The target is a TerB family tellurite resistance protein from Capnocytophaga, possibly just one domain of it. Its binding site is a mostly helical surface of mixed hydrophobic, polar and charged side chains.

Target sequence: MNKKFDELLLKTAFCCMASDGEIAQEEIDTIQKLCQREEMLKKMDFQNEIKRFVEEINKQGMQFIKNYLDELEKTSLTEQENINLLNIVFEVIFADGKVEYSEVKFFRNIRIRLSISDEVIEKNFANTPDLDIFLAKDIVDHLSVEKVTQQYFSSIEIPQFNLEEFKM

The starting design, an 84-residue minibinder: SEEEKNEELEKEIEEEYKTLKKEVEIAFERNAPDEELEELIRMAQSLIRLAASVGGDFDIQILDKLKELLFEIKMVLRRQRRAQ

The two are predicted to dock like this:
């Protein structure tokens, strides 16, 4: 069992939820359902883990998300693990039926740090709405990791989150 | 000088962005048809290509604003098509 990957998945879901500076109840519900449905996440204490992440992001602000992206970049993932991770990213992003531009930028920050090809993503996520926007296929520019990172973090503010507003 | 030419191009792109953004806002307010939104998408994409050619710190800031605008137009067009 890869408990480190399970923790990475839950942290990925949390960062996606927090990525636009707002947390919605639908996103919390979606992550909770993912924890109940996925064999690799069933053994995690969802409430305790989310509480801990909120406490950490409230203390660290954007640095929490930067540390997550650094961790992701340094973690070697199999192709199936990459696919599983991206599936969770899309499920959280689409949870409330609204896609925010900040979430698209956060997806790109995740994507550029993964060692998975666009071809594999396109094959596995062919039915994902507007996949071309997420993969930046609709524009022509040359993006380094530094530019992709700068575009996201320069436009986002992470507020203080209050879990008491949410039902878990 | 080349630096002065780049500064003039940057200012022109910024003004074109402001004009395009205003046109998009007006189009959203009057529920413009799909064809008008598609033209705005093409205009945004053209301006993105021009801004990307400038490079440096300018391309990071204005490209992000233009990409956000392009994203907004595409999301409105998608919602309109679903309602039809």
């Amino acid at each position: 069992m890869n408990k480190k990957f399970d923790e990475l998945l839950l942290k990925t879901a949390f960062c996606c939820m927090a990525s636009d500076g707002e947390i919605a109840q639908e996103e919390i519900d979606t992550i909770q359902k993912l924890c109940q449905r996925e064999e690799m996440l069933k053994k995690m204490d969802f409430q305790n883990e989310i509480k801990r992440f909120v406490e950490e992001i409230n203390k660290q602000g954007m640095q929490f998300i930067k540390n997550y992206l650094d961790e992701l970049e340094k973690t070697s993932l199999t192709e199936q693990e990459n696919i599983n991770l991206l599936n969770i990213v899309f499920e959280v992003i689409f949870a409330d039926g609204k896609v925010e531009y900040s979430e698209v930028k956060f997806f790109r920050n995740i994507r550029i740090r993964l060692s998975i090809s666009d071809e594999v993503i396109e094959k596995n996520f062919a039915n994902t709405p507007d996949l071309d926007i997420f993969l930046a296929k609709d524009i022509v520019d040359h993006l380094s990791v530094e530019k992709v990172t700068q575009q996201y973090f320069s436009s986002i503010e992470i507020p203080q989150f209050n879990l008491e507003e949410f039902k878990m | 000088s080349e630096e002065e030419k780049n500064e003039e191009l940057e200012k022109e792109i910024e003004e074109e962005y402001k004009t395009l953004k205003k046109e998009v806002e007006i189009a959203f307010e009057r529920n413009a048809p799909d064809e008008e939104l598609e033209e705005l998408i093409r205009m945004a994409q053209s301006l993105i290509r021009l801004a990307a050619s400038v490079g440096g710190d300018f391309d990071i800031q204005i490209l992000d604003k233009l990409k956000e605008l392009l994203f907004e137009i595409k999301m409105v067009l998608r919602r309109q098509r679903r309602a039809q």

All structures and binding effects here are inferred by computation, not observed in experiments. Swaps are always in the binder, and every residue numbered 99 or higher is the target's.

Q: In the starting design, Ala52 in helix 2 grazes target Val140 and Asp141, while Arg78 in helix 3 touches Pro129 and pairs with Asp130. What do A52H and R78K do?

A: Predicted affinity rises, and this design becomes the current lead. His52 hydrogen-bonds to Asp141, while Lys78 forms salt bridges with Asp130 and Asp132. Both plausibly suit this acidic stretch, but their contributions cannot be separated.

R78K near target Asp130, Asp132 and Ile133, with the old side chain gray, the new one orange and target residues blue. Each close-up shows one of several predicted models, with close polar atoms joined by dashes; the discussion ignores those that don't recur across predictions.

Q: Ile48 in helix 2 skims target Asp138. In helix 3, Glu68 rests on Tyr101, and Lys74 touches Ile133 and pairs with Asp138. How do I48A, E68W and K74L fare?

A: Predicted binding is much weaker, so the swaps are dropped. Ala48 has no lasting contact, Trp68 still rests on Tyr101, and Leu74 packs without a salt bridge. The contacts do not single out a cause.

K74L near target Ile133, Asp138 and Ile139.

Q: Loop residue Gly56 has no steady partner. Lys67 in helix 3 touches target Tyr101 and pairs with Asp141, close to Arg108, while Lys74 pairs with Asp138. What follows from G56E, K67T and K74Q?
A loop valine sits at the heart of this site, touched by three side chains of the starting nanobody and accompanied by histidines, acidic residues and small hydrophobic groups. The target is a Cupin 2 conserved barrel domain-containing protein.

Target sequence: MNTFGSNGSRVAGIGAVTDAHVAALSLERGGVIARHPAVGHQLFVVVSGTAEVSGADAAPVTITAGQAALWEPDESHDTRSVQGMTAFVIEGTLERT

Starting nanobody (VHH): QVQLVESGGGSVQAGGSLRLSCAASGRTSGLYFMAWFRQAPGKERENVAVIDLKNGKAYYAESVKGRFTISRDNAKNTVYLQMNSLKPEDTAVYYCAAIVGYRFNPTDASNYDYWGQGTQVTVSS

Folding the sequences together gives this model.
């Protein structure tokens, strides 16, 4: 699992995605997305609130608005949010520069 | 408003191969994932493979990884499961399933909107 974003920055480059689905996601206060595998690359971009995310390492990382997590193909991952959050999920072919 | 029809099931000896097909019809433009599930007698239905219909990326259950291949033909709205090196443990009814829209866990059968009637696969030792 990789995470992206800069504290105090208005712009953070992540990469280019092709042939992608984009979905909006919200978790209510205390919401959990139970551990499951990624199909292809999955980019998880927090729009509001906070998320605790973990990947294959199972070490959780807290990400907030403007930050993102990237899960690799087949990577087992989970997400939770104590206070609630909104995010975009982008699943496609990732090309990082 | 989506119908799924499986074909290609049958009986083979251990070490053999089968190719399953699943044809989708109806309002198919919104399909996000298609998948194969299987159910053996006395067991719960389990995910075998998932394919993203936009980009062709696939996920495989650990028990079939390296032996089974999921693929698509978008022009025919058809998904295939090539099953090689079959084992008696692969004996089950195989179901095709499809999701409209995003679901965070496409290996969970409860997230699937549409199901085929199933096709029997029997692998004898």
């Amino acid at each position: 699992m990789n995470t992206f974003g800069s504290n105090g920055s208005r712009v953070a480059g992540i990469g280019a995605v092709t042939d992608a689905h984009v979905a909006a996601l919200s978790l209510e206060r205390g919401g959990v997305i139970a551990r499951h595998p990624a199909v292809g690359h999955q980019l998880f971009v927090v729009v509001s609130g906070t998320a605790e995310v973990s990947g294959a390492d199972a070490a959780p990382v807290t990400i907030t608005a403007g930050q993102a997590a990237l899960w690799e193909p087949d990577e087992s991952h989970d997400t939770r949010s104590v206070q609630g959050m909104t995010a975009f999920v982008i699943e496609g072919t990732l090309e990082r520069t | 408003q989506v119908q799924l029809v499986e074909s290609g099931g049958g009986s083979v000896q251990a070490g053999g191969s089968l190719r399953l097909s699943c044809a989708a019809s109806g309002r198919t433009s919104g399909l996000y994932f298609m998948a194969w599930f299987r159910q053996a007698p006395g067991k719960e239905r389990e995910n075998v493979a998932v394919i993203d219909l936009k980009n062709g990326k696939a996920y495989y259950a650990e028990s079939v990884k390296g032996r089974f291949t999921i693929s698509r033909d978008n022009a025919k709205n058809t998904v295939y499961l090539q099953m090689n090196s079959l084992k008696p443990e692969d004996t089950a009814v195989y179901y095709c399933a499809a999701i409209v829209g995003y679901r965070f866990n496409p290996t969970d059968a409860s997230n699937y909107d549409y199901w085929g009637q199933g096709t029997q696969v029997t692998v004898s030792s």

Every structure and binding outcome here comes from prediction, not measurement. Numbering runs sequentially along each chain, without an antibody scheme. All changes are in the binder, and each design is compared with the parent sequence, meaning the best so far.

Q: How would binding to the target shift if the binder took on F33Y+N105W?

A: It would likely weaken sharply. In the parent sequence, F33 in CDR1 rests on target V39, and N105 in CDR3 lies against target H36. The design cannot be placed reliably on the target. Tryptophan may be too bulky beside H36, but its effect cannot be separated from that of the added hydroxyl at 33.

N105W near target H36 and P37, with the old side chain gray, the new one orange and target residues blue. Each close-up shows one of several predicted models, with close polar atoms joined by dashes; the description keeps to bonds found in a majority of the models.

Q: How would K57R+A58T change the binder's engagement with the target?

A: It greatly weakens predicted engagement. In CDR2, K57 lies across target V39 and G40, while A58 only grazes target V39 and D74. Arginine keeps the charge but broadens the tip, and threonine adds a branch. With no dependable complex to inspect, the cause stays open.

^^^^^^^^^^^^^^^^

TO DO ->
Given the entries above, count how many lines include the word "engagement"; respond with the number only.

TASK RESPONSE ->
2